You're going in the right direction.  A clear statement is somewhere between 
yours and mine.  The issue is that the check may be coded in E, and may 
therefore have side effects or other time dependent behavior.  While this 
isn't recommended, the semantics specify a simple sequential run time model 
where the check "happens" at a given time in the computation.  It's exactly 
like the issue of specifying the semantics of

    if (foo()) { ...

in any C-like language.  Depending on compiler cleverness, the actual order 
in which things happen, or whether they can even be said to happen at all, 
can be almost anything.  However, since foo() may effects beyond evaluation 
to a value (cause side effects, read state side effected by others, throw an 
exception), C-like languages specify exactly when foo() must seem to have 
been called.  

How do instruction set designers phrase such things?  The same issue arises, 
and instruction set designers often know how to speak more precisely than do 
most language designers, including myself. 

Since foo() above is assumed to evaluate to a boolean, one might also call 
it a "predicate", but, like the E :type check, it isn't something a 
mathematician would recognize as a predicate. Which reminds me of another 
very cool thing about E: Since E will have checkable confinement by auditing 
(step #2 of http://www.erights.org/elib/capability/factory.html ), when the 
programmer wishes to ensure that a "predicate" he's calling has no side 
effects, and is therefore closer to the mathematician's "predicate", he can 
first check that the predicate is confined:

    def safeFoo :confined := foo
    if (safeFoo()) { ...

If foo is not checkably confined, the attempt to define safeFoo will
throw an exception, and safeFoo will never come to be in scope.  Similarly for

    def safeType :confined := type
    def x :safeType := y

Such code sequences may very well help out the compiler as well as the 
programmer, as it provides more guarantees about what re-orderings cannot 
change the semantics of the program.

>A proper specification, of course, must also specify the interaction between
>the predicate check and the inheritance design, if any.
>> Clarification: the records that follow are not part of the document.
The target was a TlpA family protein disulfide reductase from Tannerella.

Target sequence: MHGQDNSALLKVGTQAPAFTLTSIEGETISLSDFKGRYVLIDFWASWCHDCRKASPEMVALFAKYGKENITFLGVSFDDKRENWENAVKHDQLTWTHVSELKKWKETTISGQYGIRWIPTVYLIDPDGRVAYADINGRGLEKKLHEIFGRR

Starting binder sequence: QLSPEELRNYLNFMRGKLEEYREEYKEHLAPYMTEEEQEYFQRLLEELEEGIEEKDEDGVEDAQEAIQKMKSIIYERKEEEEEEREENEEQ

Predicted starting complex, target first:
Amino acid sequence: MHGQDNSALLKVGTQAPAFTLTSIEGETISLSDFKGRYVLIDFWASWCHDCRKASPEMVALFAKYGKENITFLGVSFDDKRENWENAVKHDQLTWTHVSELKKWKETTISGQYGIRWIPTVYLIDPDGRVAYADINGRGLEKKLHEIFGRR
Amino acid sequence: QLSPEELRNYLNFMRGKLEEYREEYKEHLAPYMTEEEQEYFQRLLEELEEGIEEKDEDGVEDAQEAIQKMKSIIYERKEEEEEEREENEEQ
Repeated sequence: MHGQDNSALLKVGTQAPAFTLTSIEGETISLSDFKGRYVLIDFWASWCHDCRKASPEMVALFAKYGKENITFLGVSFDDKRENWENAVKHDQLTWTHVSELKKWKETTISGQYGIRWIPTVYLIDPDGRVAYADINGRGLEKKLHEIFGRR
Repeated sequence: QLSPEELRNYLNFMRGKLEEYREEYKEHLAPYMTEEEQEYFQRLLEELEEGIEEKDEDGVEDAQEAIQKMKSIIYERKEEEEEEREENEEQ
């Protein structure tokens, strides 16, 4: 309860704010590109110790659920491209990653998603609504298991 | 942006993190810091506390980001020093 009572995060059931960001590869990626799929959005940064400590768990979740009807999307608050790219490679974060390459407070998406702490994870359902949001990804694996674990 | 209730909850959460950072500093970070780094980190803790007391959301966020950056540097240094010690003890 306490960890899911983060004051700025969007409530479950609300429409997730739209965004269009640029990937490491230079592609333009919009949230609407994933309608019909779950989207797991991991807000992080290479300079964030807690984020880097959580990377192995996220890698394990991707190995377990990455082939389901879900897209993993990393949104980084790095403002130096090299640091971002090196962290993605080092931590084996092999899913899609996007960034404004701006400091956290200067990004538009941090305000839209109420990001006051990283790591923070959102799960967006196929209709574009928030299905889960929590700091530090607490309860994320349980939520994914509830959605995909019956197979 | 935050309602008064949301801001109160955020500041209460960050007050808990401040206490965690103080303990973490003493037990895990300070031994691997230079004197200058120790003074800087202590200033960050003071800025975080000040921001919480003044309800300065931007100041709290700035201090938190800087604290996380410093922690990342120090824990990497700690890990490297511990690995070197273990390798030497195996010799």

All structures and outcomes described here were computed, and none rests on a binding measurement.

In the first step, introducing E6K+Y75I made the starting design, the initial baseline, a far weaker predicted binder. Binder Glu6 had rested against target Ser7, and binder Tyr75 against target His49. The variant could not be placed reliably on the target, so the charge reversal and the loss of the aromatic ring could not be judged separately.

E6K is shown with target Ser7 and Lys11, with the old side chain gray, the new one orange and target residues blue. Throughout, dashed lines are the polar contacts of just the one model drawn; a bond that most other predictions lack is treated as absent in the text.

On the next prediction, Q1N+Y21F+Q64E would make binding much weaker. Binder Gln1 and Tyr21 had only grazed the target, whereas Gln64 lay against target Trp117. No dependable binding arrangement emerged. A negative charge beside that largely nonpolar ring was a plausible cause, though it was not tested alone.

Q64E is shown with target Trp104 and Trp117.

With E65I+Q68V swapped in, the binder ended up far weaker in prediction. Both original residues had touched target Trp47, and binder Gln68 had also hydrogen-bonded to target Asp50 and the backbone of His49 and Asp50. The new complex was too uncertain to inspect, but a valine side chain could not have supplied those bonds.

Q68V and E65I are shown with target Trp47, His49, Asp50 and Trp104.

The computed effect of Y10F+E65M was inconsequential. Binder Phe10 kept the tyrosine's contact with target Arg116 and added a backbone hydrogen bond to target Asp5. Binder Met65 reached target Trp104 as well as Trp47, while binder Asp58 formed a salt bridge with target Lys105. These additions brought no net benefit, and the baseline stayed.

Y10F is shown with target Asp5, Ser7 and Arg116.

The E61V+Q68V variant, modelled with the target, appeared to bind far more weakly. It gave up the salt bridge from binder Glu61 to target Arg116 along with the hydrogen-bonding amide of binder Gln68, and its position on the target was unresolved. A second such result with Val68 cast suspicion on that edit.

Accompanying
>explanatory notes should identify any hazards associated with this
>interaction -- I'm thinking here about a statement to the effect that
>inheritance frequently obscures contravariance bugs, and that depending on
>the satisfaction criteria the meaning of the type check differs.

All valid points, but fortunately not yet relevant for E.  E has no 
kernel-level inheritance, and the inheritance it does have 
http://www.erights.org/elang/blocks/inheritance.html is just syntactic sugar 
for a pattern of delegation.  E has no separate declaration of a typed 
interface that an implementation could be said to implement or not.  OTOH, E 
needs such a declaration, and the upcoming release will experimentally 
introduce the beginnings of one, so these issues will probably eventually 
become relevant.

Fortunately, the perspective presented by Giuseppe Castagna's amazing paper 
"Covariance and Contravariance: Conflict Without a Cause" 
ftp://ftp.ens.fr/pub/dmi/users/castagna/covariance.ps.Z (found by Eric 
Drexler) suggests that, by starting with a runtime checking approach, we may 
be closer to supporting the right solution than one would have thought.  
However, at this point I'm going to beg off further exploration of this 
topic.  Static type theories make my brain ache, which is one of the reason 
E moves the problem to (apparent) runtime and leaves it to other to build 
static checkers outside the language.


>> By "static" checking, I've always meant rejection sometime before the
>> program is allowed to begin execution.
>
>Nit: I think you mean "...before the program is considered semantically
>meaningful." Or perhaps "...before the program is well-formed."

These others are good as well, but I meant what I said, which is the 
operational issue.  Were I to say, for example, "...before the program is 
well-formed", I'd still need to say that a non-well-formed program may not 
be allowed to start executing.  I'm just cutting out the middle manpage.